Formalmente chi costituisce la commissione?

"L'ho già detto. Viene eletta dal collegio, che in sostanza è un organo di governo spontaneo, interno alla categoria, che però fa da lobby e controlla completamente chi accede alle cattedre di quella determinata materia".

E la facoltà subisce le scelte della lobby?

"Normalmente questo gioco è fatto con l'accordo della facoltà che indice il concorso, ma poiché per regolamento dovranno uscire due vincitori, ci si mette d'accordo per far uscire la coppia che va bene a tutti".

Ma sono uno o due i posti da assegnare?

"No, deve essere coperto un posto".

Allora perché vengono scelti due vincitori?

"Perché il secondo sarà destinato ad altra sede".

E la facoltà?

"La facoltà può prendersi o l'uno o l'altro o nessuno dei due. Ed è un meccanismo perverso perché tutti quanti all'interno della corporazione sono in qualche modo, se mi si passa la parola, ricattabili. Perché se non stai a questo accordo, tu la prossima volta non avrai questo o quest'altro posto".

Meccanismo perfetto.

"Ma se per caso il desiderio della facoltà non collima con il desiderio della corporazione succede un pasticcio, per esempio succede che i candidati, che non sono graditi dalla lobby, vengono invitati a ritirarsi".

Se non sono graditi alla facoltà, chi vince, la facoltà o la lobby?

"Normalmente la lobby. Ad esempio c'è stato un concorso di recente, in cui c'era conflitto tra facoltà e corporazione. Così le persone non gradite sono state invitate a ritirarsi. Su nove se ne sono ritirati più della metà. E questa è una cosa che è abbastanza frequente".

Il dire che questo andazzo non è poi cosa così grave mi pare derivi più dalla diffusione del malcostume che dalla gravità del medesimo.

"Infatti è gravissimo. Però bisogna fare attenzione, non si può dire che sia un meccanismo universale, è assai meno grave anche in medicina e nel settore delle discipline di base, quelle non professionali o anche in altri facoltà come lettere e ingegneria".

Lì non succede?

"Voglio dire che c'è sempre l'accordo di massima ma non c'è la manfrina su quelli da far ritirare".

Che cosa fa la differenza?

"Secondo me tutto è legato alla connessione tra l'attività clinica ospedaliera professionale e la posizione accademica, perché è una posizione di potere non soltanto accademico ma anche economico".

Come uscirne?

"Come ha annunciato il ministro Moratti e come fanno le grandi università del mondo. Non si fanno concorsi, si fa la cooptazione. Mi va bene il tale e chiamo il tale".

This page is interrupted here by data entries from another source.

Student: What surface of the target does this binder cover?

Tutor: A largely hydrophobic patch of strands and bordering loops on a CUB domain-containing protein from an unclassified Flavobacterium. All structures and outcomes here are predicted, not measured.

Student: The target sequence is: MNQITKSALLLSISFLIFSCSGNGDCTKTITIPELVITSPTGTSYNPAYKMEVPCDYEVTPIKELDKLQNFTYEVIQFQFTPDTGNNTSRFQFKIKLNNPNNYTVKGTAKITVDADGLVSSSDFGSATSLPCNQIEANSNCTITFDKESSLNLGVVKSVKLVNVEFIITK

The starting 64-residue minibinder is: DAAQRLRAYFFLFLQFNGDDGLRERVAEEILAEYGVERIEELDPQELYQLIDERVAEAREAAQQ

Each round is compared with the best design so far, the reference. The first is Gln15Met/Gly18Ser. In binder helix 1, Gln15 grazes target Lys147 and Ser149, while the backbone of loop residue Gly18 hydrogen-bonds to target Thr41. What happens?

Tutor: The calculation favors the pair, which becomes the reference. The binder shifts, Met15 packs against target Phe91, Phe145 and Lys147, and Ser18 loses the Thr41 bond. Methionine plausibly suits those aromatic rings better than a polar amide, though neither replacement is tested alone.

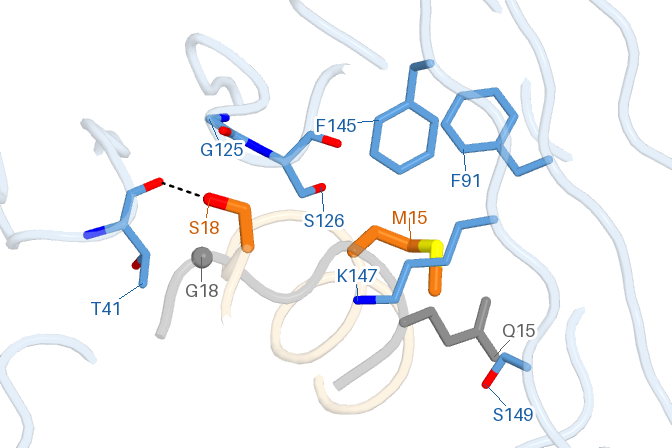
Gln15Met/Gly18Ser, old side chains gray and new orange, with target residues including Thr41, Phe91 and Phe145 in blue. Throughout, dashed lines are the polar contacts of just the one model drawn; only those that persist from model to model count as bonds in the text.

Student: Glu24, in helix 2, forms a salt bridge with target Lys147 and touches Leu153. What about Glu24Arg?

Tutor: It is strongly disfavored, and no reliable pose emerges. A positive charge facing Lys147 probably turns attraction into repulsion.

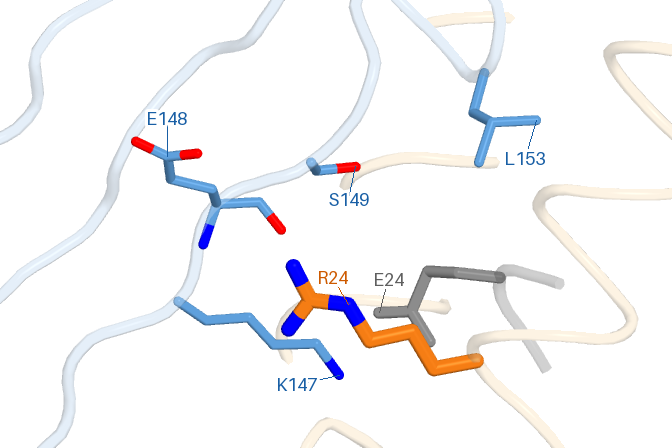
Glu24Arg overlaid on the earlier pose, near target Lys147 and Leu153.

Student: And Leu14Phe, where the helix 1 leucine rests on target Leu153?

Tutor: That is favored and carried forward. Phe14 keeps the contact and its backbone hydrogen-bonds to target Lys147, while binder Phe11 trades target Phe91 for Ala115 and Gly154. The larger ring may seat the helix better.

Perché allora c'è il concorso?

"Perché consente il controllo da parte della lobby".

Ma il risultato sarebbe ottenuto nello stesso modo.

"No, io ho lavorato alla Columbia University, in Germania, in Olanda, in Inghilterra, in Svezia. E lì decide o il consiglio di facoltà o il preside, c'è una struttura che decide e che ha tutto l'interesse alla più alta qualificazione".

Mentre i concorsi farsa rispondono a quale interesse?

"Al fatto che una disciplina venga controllata. Oltrettutto in questo modo si è esasperato il localismo".

L'irresistibile ascesa del cretino locale, è il titolo di un saggio sul problema.

"Esatto, perché far venire un professore da fuori comporta un peso in più sul bilancio della facoltà, mentre far vincere uno interno quasi non incide perché è poca cosa la differenza tra lo stipendio di un professore associato e quello di ordinario. Sono inverosimili idiozie, che finiscono con il dequalificare il sistema. Parliamo tanto di autonomia e dunque applichiamola, chi la userà bene andrà su, chi la userà male andrà giù".